Feet are extremely resilient and are designed to stand up to the pressures of day-to-day living. In some cases, though, foot structures may break down when subjected to chronic stress associated with
long periods of weight-bearing activity on concrete, asphalt, or other hard surfaces (especially when footwear does not allow for proper weight distribution). Foot problems, including infracalcaneal
bursitis, are often made worse by poorly designed footwear, and pressure, impact, and shear forces can damage the feet over time. Bursal sacs are intended to minimize this damage, but sometimes the
bursa itself becomes inflamed. A rapid increase in physical activity levels or thinning of the heel?s protective fat pad are factors that may contribute to infracalcaneal bursitis. Other possible
causes of infracalcaneal bursitis include blunt force trauma. Arthritic conditions. Acute or chronic infection. The following factors may increase a person?s risk of bursitis, including
infracalcaneal bursitis. Poor conditioning. Exposure to cold weather. Participating in contact sports. Having a previous history of bursitis in any joint. Heel striking when running, especially in
conventional running shoes with heel elevation.
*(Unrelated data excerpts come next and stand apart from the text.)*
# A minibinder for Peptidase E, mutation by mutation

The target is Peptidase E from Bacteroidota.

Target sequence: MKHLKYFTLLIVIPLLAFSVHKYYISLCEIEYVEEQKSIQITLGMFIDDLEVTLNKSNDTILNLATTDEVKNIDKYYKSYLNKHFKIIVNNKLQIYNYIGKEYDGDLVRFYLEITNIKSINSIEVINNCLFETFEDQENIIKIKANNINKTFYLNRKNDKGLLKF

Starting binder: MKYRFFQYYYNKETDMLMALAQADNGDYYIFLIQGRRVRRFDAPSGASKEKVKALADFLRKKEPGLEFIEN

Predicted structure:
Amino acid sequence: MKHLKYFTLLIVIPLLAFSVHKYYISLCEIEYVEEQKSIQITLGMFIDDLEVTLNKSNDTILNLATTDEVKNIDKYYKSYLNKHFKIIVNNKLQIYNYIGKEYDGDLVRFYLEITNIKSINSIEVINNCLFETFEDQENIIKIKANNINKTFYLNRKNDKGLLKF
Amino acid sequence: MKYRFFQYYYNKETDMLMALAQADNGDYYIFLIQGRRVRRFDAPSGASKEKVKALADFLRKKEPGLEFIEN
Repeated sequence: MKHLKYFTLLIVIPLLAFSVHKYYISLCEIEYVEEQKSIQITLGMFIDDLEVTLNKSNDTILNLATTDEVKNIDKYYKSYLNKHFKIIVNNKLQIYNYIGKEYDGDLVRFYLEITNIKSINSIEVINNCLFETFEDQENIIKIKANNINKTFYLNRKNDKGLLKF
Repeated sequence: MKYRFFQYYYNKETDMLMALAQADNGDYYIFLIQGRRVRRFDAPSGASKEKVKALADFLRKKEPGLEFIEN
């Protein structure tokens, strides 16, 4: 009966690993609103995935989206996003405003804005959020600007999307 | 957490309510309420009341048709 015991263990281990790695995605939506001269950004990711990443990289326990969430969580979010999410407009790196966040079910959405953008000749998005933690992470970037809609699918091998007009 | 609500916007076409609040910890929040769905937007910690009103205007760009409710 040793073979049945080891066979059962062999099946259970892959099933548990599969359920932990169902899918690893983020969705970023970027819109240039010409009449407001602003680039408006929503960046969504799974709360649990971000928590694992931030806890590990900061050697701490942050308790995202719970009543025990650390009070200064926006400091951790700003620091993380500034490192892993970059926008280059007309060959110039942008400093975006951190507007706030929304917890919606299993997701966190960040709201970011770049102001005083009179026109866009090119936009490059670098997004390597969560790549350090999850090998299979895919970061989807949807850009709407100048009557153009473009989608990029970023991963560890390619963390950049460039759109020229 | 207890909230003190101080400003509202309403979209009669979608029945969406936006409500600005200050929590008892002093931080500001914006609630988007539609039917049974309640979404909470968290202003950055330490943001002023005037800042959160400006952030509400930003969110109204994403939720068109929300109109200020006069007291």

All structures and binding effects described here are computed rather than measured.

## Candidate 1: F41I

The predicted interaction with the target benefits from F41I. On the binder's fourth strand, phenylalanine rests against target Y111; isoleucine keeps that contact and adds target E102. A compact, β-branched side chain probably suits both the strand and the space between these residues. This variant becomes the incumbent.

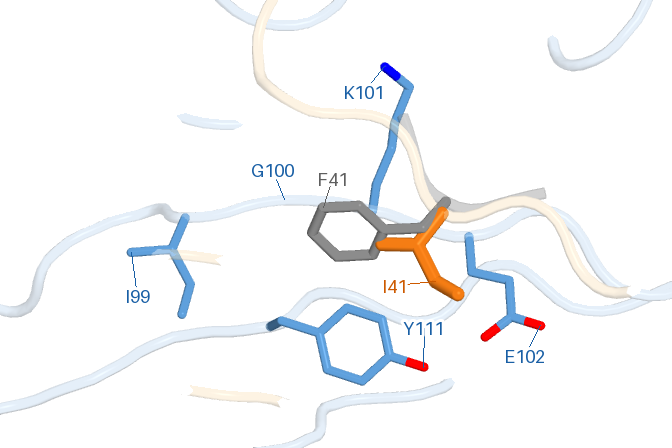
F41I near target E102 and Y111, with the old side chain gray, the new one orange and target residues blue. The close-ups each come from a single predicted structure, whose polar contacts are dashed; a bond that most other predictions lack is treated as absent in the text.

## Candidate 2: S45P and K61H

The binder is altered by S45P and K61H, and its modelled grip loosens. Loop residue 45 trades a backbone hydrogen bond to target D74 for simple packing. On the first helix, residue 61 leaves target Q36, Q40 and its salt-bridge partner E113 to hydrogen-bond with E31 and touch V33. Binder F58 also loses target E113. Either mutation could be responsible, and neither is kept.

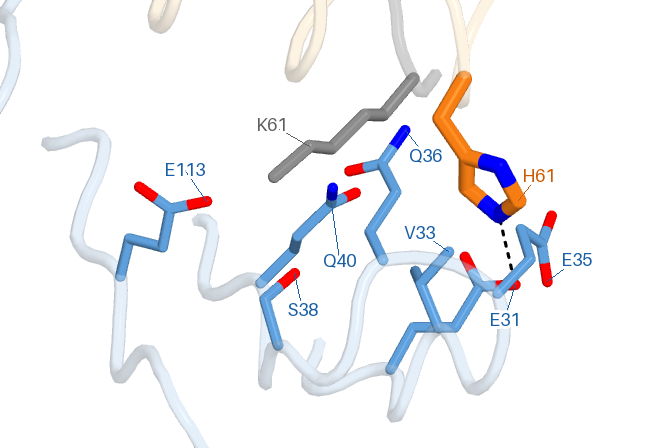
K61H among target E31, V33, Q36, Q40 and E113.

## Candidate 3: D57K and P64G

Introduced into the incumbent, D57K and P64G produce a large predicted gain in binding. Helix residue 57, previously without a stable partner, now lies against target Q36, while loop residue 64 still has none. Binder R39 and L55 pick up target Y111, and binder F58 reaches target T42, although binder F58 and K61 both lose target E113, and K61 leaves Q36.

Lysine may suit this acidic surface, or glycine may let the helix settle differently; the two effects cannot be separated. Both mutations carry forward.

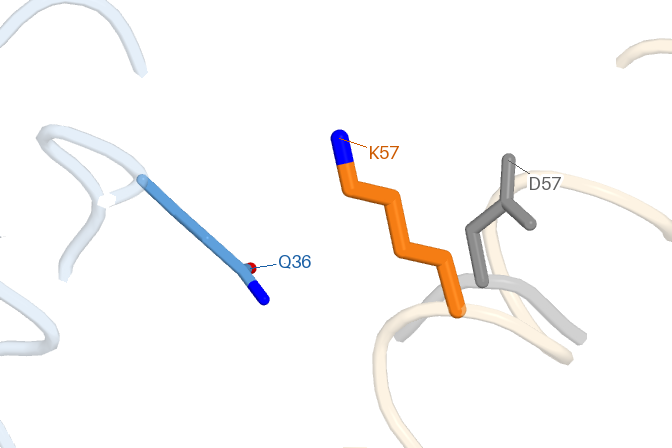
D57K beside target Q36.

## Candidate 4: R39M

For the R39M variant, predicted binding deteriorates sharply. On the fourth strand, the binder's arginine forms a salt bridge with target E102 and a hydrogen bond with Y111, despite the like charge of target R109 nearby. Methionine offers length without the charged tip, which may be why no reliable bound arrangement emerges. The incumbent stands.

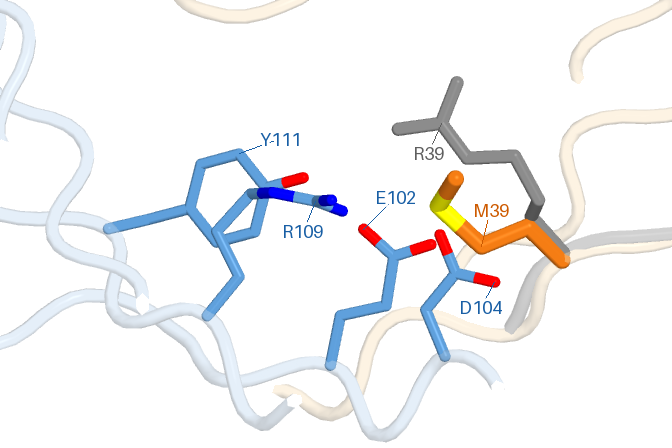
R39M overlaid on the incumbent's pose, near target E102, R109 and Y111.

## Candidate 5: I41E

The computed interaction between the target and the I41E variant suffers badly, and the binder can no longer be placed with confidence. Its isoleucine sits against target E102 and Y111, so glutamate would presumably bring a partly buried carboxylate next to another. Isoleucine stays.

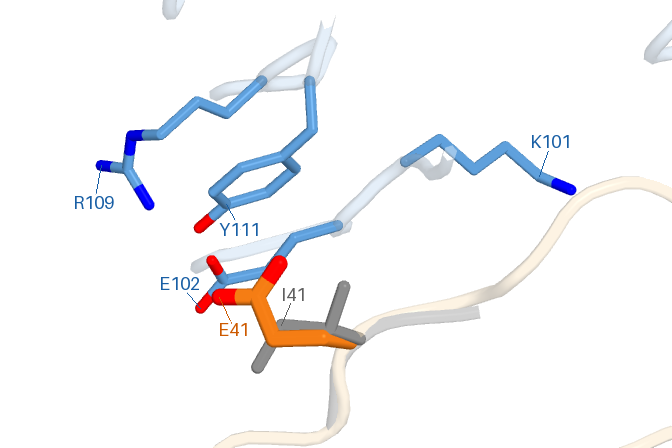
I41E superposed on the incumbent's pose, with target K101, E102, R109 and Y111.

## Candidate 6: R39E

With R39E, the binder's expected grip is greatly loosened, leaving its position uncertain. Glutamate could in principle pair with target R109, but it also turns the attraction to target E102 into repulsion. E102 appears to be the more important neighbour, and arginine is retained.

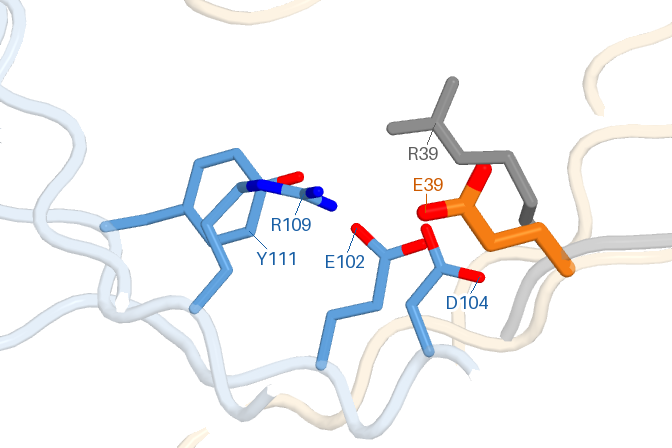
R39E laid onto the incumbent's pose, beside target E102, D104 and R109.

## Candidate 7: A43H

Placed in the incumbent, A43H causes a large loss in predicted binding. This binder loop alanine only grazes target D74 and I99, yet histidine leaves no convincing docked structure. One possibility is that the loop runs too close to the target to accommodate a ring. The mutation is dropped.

Achiness or stiffness in the affected joint. Worse pain when you press on or move the joint. A joint that looks red and swollen (especially when the bursae in the knee or elbow are affected). A joint
that feels warm to the touch, compared to the unaffected joint, which could be a sign that you have an infection in the bursa. A ?squishy? feeling when you touch the affected part. Symptoms that
rapidly reappear after an injury or sharp blow to the affected area.
When a patient has pain in a joint, a careful physical examination is needed to determine what type of movement is affected and if there is any swelling present. Bursitis will not show up on x-rays,
although sometimes there are also calcium deposits in the joint that can be seen. Inserting a thin needle into the affected bursa and removing (aspirating) some of the synovial fluid for examination
can confirm the diagnosis. In most cases, the fluid will not be clear. It can be tested for the presence of microorganisms, which would indicate an infection, and crystals, which could indicate gout.
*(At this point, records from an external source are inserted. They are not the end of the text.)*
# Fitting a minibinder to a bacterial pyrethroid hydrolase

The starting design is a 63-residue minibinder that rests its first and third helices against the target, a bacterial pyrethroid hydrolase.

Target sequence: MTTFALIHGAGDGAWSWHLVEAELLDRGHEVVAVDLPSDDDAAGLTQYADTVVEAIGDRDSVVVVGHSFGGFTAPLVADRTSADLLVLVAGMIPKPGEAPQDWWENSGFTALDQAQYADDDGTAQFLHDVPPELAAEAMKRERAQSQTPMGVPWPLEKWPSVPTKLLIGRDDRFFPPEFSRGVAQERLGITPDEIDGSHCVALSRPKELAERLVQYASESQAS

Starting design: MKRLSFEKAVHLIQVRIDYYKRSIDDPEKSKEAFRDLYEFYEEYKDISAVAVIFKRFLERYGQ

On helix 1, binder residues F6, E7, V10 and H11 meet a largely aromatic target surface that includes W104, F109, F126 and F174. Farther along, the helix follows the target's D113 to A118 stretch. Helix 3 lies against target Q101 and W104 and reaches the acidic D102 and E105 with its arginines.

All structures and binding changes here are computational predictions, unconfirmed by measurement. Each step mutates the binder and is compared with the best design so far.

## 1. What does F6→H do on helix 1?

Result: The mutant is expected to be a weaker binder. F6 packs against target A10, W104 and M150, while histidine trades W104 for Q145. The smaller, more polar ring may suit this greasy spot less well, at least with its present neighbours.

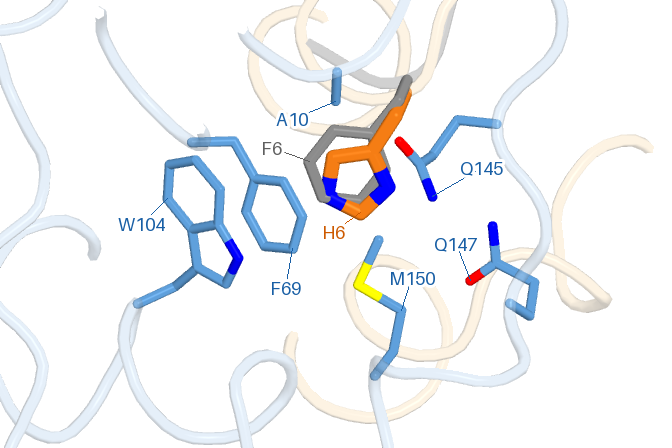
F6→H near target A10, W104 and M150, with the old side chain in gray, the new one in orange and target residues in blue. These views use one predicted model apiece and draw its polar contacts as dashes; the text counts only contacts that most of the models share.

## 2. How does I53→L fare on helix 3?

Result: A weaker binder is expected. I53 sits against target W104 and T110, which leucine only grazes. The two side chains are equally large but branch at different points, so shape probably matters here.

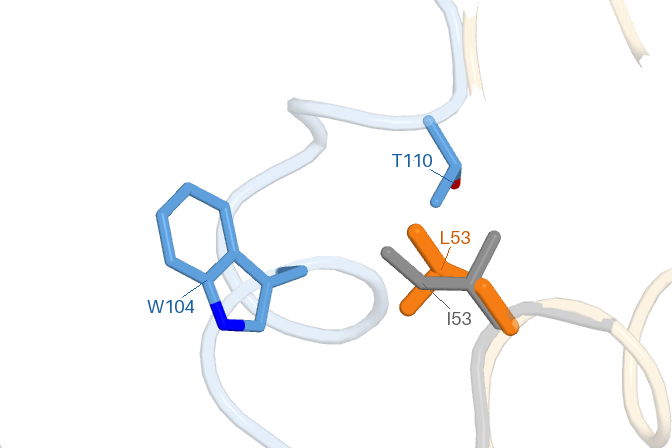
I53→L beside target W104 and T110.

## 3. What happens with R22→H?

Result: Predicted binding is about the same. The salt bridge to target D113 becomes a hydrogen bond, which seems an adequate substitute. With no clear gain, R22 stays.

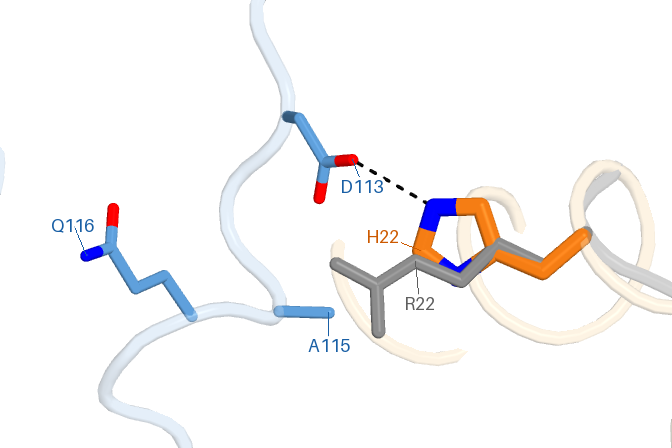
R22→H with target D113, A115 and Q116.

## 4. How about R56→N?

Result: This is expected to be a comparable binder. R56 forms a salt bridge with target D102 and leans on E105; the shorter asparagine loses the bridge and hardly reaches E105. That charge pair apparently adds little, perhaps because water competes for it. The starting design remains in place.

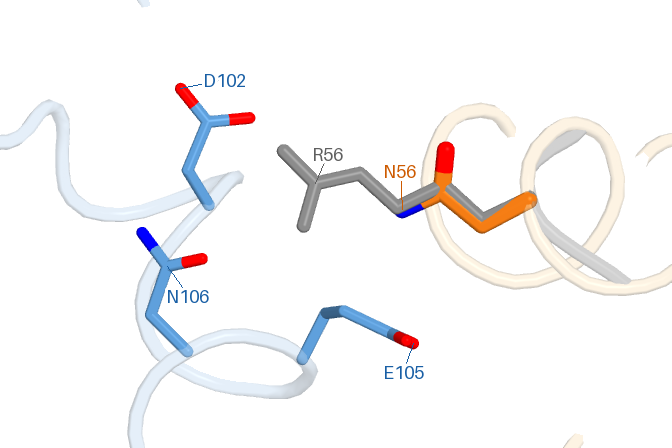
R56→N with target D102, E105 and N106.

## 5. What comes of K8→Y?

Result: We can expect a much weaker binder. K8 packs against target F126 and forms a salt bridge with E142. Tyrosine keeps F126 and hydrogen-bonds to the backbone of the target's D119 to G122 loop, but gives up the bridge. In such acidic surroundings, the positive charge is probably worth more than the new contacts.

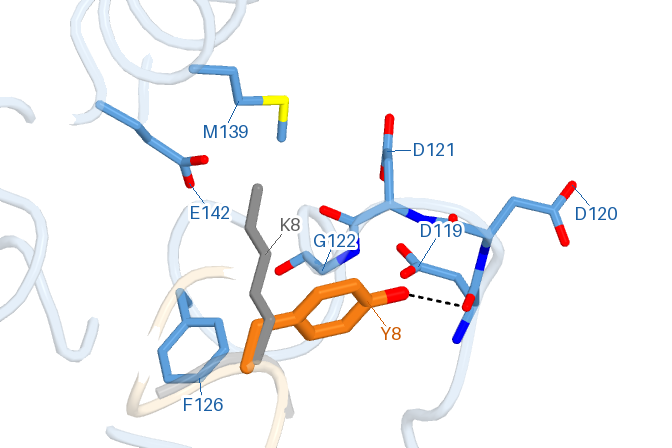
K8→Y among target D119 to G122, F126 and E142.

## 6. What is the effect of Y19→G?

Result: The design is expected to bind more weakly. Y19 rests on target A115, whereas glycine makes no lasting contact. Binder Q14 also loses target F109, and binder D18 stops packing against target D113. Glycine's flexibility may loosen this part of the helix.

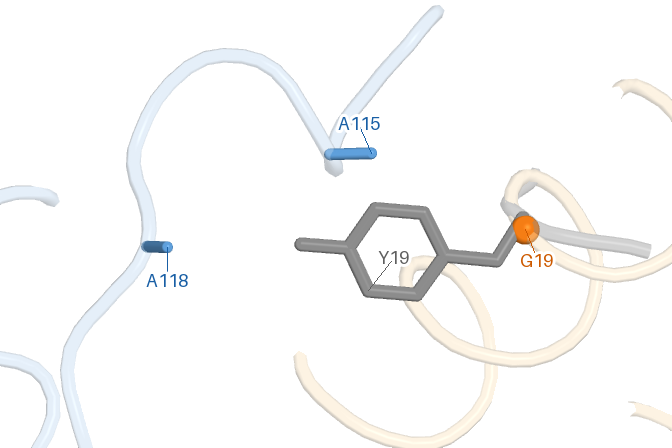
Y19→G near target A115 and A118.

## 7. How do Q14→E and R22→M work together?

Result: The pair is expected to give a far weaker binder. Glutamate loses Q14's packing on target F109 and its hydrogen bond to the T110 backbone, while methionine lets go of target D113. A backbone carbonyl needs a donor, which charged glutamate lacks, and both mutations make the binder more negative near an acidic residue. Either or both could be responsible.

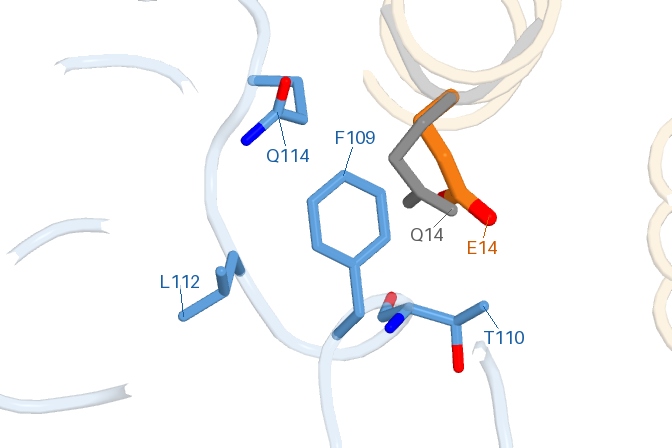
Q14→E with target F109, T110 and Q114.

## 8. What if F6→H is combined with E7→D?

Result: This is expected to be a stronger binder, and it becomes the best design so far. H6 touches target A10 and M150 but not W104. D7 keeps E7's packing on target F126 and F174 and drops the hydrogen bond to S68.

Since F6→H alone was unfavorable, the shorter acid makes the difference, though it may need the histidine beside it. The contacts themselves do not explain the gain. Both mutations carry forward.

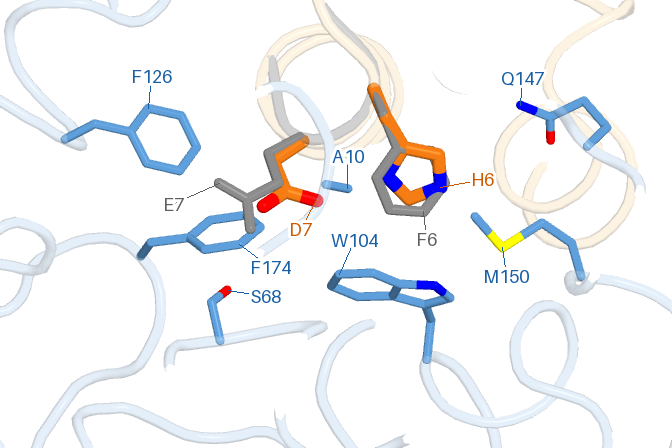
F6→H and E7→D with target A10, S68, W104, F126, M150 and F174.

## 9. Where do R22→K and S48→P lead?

In instances where the diagnosis is difficult, a local anesthetic (a drug that numbs the area) is injected into the painful spot. If the discomfort stops temporarily, then bursitis is probably the
Non Surgical Treatment
Orthotics may assist heel bursitis by providing stability to the heel, reduce any foot functioning abnormalities and provide extra support for the feet. The orthotic achieves this by maintaining
correct foot posture, therefore facilitating normal functioning of the Achilles tendon. Icing the back of the heel post activity for temporary relief. Non-steroidal anti-inflammatory medication such
as ibuprofen can reduce inflammation of the bursa. Stretching of the calf muscle may reduce the pulling on the heel by the Achilles tendon. Shoes that have an elevated heel may reduce pulling on the
heel from the Achilles tendon. Resting the painful heel may reduce inflammation and pain. Surgical removal of the painful bursa is a last resort treatment when all other treatments have failed.
Surgery to remove the damaged bursa may be performed in extreme cases. If the bursitis is caused by an infection, then additional treatment is needed. Septic bursitis is caused by the presence of a
pus-forming organism, usually staphylococcus aureus. This is confirmed by examining a sample of the fluid in the bursa and requires treatment with antibiotics taken by mouth, injected into a muscle
or into a vein (intravenously). The bursa will also need to be drained by needle two or three times over the first week of treatment. When a patient has such a serious infection, there may be
underlying causes. There could be undiscovered diabetes, or an inefficient immune system caused by human immunodeficiency virus infection (HIV).
Maintain proper form when exercising, as well as good flexibility and strength around the ankle to help prevent this condition. Proper stretching of the Achilles tendon helps prevent injury.